Our talk turned to some of the other folks inside. I asked about some of the things his fellow convicts had done to be sentenced to the camp. Here are some of them:
 
- Wire fraud
- Stole an identity, then bought an Escalade. Did not make any payments, somehow discovered and caught by the police.
- Rigged an ATM scam to get cash regularly from ATMs all over the city.
- Doctor who wrote drug prescriptions for cash and sex. Caught in an FBI sting and took a plea for seven years.

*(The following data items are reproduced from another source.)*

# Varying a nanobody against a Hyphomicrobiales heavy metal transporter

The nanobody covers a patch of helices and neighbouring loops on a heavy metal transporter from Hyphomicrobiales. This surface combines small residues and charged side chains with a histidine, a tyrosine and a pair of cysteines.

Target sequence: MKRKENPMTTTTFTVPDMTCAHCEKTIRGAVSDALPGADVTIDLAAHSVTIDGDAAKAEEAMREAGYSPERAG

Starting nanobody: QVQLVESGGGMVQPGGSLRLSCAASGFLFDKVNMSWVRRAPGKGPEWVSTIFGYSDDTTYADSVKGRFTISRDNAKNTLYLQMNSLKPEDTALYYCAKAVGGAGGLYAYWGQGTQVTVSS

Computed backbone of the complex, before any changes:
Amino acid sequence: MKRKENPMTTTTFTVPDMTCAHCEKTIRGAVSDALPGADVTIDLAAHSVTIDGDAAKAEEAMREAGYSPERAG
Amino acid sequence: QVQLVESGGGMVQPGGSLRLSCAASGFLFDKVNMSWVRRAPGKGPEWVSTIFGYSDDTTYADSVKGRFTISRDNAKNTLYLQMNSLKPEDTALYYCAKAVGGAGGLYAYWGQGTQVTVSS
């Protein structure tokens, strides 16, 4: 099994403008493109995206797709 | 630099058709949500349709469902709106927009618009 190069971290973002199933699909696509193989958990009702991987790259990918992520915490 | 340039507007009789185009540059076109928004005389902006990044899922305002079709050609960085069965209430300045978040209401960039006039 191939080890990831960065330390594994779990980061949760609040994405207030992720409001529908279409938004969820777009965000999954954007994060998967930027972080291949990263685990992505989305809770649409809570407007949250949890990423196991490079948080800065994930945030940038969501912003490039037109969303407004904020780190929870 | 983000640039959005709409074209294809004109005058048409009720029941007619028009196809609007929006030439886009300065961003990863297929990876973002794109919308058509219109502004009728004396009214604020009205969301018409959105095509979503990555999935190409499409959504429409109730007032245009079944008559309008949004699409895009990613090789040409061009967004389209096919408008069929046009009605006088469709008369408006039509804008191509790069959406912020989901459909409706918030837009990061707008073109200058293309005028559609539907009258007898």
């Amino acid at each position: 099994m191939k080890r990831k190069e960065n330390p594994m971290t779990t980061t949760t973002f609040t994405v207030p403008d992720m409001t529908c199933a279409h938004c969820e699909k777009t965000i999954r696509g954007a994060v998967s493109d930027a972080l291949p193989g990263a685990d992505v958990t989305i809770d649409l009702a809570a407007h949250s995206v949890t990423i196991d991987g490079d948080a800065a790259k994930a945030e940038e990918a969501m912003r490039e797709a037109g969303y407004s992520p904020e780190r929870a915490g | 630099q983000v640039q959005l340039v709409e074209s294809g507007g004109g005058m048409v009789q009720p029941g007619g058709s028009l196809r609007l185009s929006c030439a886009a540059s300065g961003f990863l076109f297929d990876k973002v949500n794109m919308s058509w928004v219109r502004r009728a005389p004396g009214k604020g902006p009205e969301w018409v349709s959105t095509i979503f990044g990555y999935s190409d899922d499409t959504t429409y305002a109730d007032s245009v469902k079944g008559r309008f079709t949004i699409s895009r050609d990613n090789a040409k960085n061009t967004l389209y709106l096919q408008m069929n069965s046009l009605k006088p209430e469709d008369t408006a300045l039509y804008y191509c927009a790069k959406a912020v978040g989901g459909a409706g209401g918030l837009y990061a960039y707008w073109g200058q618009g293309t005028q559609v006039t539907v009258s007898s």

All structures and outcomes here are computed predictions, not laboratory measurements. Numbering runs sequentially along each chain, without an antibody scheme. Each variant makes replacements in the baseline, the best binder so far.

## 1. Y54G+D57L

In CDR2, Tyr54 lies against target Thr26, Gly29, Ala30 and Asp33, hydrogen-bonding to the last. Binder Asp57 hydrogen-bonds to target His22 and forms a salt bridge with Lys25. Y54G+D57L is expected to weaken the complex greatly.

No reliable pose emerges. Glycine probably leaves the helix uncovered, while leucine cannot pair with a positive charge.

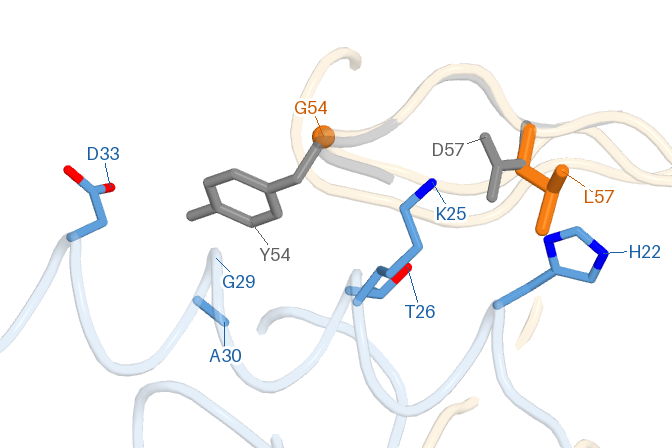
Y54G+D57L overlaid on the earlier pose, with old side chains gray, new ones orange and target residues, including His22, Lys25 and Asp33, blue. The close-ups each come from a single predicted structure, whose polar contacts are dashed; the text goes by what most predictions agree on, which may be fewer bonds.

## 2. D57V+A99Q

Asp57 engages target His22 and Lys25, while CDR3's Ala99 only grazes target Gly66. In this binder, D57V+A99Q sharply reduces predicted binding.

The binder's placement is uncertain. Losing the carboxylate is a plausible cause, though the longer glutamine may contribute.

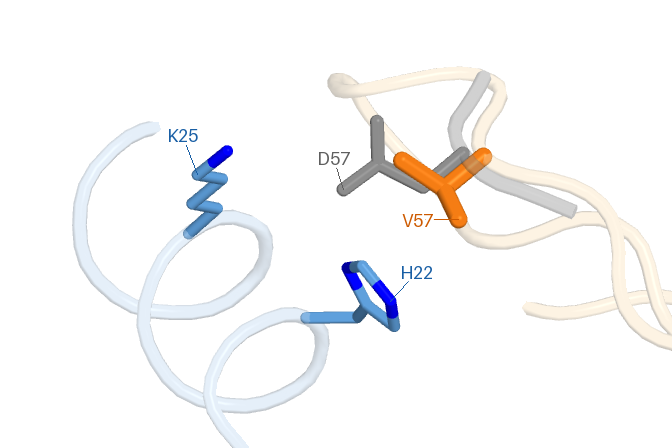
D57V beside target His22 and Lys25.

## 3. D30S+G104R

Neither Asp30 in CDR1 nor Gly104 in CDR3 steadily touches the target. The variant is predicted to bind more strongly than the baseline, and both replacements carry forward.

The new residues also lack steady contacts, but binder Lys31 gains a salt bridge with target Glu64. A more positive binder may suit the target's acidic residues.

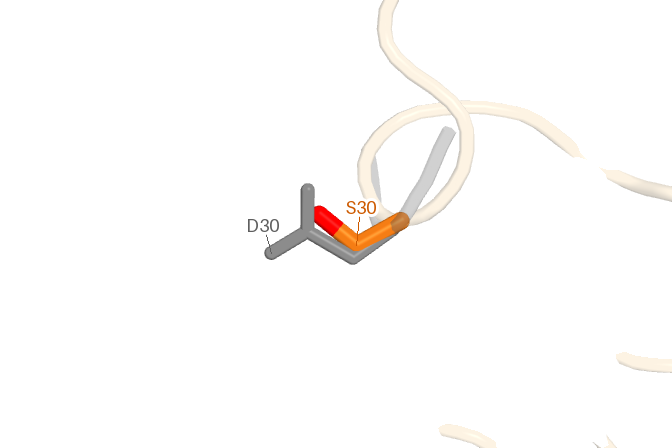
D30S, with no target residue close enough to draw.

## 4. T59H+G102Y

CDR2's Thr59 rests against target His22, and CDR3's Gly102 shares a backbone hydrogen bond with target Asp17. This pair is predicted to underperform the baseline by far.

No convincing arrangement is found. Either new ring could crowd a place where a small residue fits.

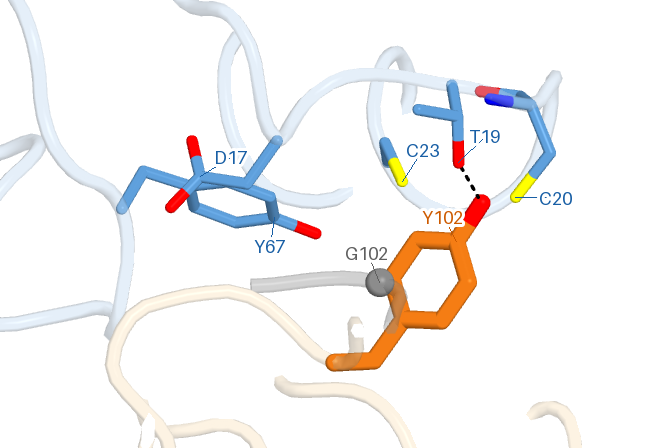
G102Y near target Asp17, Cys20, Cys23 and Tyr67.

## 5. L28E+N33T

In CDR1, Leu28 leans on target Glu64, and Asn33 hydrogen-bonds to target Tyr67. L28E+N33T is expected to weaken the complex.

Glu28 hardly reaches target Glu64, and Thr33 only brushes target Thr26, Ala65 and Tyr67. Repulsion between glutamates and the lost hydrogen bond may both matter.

- Lawyer convicted for ethics charges
- Pharmacist convicted on drug charges
 
95% of prisoners were there for some type of drug-related crime. I’ve never taken an illegal drug, never even tried a joint. But this statistic did make me want to rethink, or at least examine, our nation’s drug laws. That’s an awful lot of prison real estate taken up and families ripped apart by non-violent felons. Do they really need to be behind bars for years at a time? What lesson do these folks learn? How to go broke? How to lose their family? In my mind, this would not apply to anyone caught selling drugs to children. That should be swiftly punished by the death penalty.
 
Sam usually destroys the visiting room vending machines on visits, since on the whole prisoners are denied sweets and soft drinks. However, he had just had lunch, so he only went through a honey bun, a Yoo-Hoo, a Pepsi and a cup of coffee. He also had a hamburger from the sandwich machine that looked a little ... dubious. But, it’s amazing what they’re doing with weasel meat today.
 
I asked him if his release date was more definitive. He said he thinks he can get out sometime in June of next year, with home incarceration until August. Then parole for three years and he’ll be a free citizen again. Unable to vote or carry a handgun due to his felony, but free nonetheless.
 
Promptly at 3:00pm (the three hours I was there flew by), a guard announced visiting hours were over. We embraced goodbye. I promised to take care of a few things for him on the outside and return soon. Walking out those doors, leaving my best friend inside for several hundred more rounds of card playing and floor mopping, had the same effect on both of us; sadness and despair. Only 234 days to go until I get my friend back.